(Recorded data)
+ + + + + + +

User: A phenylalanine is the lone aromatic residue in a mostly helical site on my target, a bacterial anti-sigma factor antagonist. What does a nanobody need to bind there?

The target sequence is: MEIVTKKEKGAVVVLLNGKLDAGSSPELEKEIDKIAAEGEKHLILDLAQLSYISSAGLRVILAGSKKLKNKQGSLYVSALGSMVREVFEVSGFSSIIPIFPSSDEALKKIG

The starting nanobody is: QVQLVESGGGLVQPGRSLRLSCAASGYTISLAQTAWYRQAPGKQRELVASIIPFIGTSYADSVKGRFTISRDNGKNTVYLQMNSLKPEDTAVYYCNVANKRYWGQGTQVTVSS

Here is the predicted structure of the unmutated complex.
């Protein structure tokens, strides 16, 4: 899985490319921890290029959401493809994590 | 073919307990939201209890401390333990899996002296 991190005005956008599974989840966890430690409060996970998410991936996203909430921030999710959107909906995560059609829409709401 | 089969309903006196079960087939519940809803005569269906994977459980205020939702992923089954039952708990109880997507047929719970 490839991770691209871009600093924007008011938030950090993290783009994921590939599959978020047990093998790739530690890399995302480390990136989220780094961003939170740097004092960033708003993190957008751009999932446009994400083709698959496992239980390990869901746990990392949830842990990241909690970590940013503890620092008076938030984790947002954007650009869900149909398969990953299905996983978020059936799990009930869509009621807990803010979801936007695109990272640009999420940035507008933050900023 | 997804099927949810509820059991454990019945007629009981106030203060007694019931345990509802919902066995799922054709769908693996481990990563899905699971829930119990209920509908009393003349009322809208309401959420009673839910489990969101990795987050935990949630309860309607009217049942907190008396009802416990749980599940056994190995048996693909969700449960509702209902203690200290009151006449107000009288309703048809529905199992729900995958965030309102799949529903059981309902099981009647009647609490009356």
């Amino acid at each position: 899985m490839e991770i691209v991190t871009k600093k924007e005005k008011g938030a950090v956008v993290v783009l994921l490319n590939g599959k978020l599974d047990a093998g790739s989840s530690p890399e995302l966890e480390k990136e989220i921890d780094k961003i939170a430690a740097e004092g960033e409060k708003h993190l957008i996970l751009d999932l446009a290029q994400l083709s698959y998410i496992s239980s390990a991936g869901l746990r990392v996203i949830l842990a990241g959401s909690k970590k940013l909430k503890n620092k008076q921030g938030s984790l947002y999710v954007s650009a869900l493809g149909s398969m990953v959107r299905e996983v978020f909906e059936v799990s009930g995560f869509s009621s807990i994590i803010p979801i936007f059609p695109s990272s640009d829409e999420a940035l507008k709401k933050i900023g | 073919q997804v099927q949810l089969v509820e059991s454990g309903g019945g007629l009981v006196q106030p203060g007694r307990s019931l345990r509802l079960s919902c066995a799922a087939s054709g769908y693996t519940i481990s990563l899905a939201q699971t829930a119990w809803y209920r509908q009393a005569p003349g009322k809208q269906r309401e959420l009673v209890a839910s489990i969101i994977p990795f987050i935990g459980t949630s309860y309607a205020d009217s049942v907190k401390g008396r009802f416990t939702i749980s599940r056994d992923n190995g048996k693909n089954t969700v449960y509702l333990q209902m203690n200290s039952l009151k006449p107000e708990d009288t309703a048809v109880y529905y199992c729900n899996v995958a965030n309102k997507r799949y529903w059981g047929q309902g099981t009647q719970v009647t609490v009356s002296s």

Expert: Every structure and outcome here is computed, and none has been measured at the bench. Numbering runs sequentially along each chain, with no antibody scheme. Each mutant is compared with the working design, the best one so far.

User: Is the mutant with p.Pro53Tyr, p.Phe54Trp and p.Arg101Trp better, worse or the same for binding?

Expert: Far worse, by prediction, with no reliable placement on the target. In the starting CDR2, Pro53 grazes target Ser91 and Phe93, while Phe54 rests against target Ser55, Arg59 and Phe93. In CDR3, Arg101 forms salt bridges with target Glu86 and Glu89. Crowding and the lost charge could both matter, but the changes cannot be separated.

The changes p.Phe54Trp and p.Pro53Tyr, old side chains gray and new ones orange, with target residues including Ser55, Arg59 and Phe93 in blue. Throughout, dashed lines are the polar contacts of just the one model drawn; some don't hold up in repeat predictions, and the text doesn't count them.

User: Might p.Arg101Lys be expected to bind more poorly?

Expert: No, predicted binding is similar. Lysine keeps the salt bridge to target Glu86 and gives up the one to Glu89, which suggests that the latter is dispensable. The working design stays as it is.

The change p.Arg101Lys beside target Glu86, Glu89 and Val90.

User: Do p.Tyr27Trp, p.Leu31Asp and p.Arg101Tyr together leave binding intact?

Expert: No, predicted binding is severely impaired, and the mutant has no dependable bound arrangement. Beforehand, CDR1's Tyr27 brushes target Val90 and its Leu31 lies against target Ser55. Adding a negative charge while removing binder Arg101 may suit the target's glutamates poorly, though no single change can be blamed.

+ + + + + + +

* [ACTION ITEM]: Would you write out each entry precisely as it is given?

* [RESULT OF THIS EXERCISE]:
User: A phenylalanine is the lone aromatic residue in a mostly helical site on my target, a bacterial anti-sigma factor antagonist. What does a nanobody need to bind there?

The target sequence is: MEIVTKKEKGAVVVLLNGKLDAGSSPELEKEIDKIAAEGEKHLILDLAQLSYISSAGLRVILAGSKKLKNKQGSLYVSALGSMVREVFEVSGFSSIIPIFPSSDEALKKIG

The starting nanobody is: QVQLVESGGGLVQPGRSLRLSCAASGYTISLAQTAWYRQAPGKQRELVASIIPFIGTSYADSVKGRFTISRDNGKNTVYLQMNSLKPEDTAVYYCNVANKRYWGQGTQVTVSS

Here is the predicted structure of the unmutated complex.
């Protein structure tokens, strides 16, 4: 899985490319921890290029959401493809994590 | 073919307990939201209890401390333990899996002296 991190005005956008599974989840966890430690409060996970998410991936996203909430921030999710959107909906995560059609829409709401 | 089969309903006196079960087939519940809803005569269906994977459980205020939702992923089954039952708990109880997507047929719970 490839991770691209871009600093924007008011938030950090993290783009994921590939599959978020047990093998790739530690890399995302480390990136989220780094961003939170740097004092960033708003993190957008751009999932446009994400083709698959496992239980390990869901746990990392949830842990990241909690970590940013503890620092008076938030984790947002954007650009869900149909398969990953299905996983978020059936799990009930869509009621807990803010979801936007695109990272640009999420940035507008933050900023 | 997804099927949810509820059991454990019945007629009981106030203060007694019931345990509802919902066995799922054709769908693996481990990563899905699971829930119990209920509908009393003349009322809208309401959420009673839910489990969101990795987050935990949630309860309607009217049942907190008396009802416990749980599940056994190995048996693909969700449960509702209902203690200290009151006449107000009288309703048809529905199992729900995958965030309102799949529903059981309902099981009647009647609490009356």
């Amino acid at each position: 899985m490839e991770i691209v991190t871009k600093k924007e005005k008011g938030a950090v956008v993290v783009l994921l490319n590939g599959k978020l599974d047990a093998g790739s989840s530690p890399e995302l966890e480390k990136e989220i921890d780094k961003i939170a430690a740097e004092g960033e409060k708003h993190l957008i996970l751009d999932l446009a290029q994400l083709s698959y998410i496992s239980s390990a991936g869901l746990r990392v996203i949830l842990a990241g959401s909690k970590k940013l909430k503890n620092k008076q921030g938030s984790l947002y999710v954007s650009a869900l493809g149909s398969m990953v959107r299905e996983v978020f909906e059936v799990s009930g995560f869509s009621s807990i994590i803010p979801i936007f059609p695109s990272s640009d829409e999420a940035l507008k709401k933050i900023g | 073919q997804v099927q949810l089969v509820e059991s454990g309903g019945g007629l009981v006196q106030p203060g007694r307990s019931l345990r509802l079960s919902c066995a799922a087939s054709g769908y693996t519940i481990s990563l899905a939201q699971t829930a119990w809803y209920r509908q009393a005569p003349g009322k809208q269906r309401e959420l009673v209890a839910s489990i969101i994977p990795f987050i935990g459980t949630s309860y309607a205020d009217s049942v907190k401390g008396r009802f416990t939702i749980s599940r056994d992923n190995g048996k693909n089954t969700v449960y509702l333990q209902m203690n200290s039952l009151k006449p107000e708990d009288t309703a048809v109880y529905y199992c729900n899996v995958a965030n309102k997507r799949y529903w059981g047929q309902g099981t009647q719970v009647t609490v009356s002296s």

Expert: Every structure and outcome here is computed, and none has been measured at the bench. Numbering runs sequentially along each chain, with no antibody scheme. Each mutant is compared with the working design, the best one so far.

User: Is the mutant with p.Pro53Tyr, p.Phe54Trp and p.Arg101Trp better, worse or the same for binding?

Expert: Far worse, by prediction, with no reliable placement on the target. In the starting CDR2, Pro53 grazes target Ser91 and Phe93, while Phe54 rests against target Ser55, Arg59 and Phe93. In CDR3, Arg101 forms salt bridges with target Glu86 and Glu89. Crowding and the lost charge could both matter, but the changes cannot be separated.

The changes p.Phe54Trp and p.Pro53Tyr, old side chains gray and new ones orange, with target residues including Ser55, Arg59 and Phe93 in blue. Throughout, dashed lines are the polar contacts of just the one model drawn; some don't hold up in repeat predictions, and the text doesn't count them.

User: Might p.Arg101Lys be expected to bind more poorly?

Expert: No, predicted binding is similar. Lysine keeps the salt bridge to target Glu86 and gives up the one to Glu89, which suggests that the latter is dispensable. The working design stays as it is.

The change p.Arg101Lys beside target Glu86, Glu89 and Val90.

User: Do p.Tyr27Trp, p.Leu31Asp and p.Arg101Tyr together leave binding intact?

Expert: No, predicted binding is severely impaired, and the mutant has no dependable bound arrangement. Beforehand, CDR1's Tyr27 brushes target Val90 and its Leu31 lies against target Ser55. Adding a negative charge while removing binder Arg101 may suit the target's glutamates poorly, though no single change can be blamed.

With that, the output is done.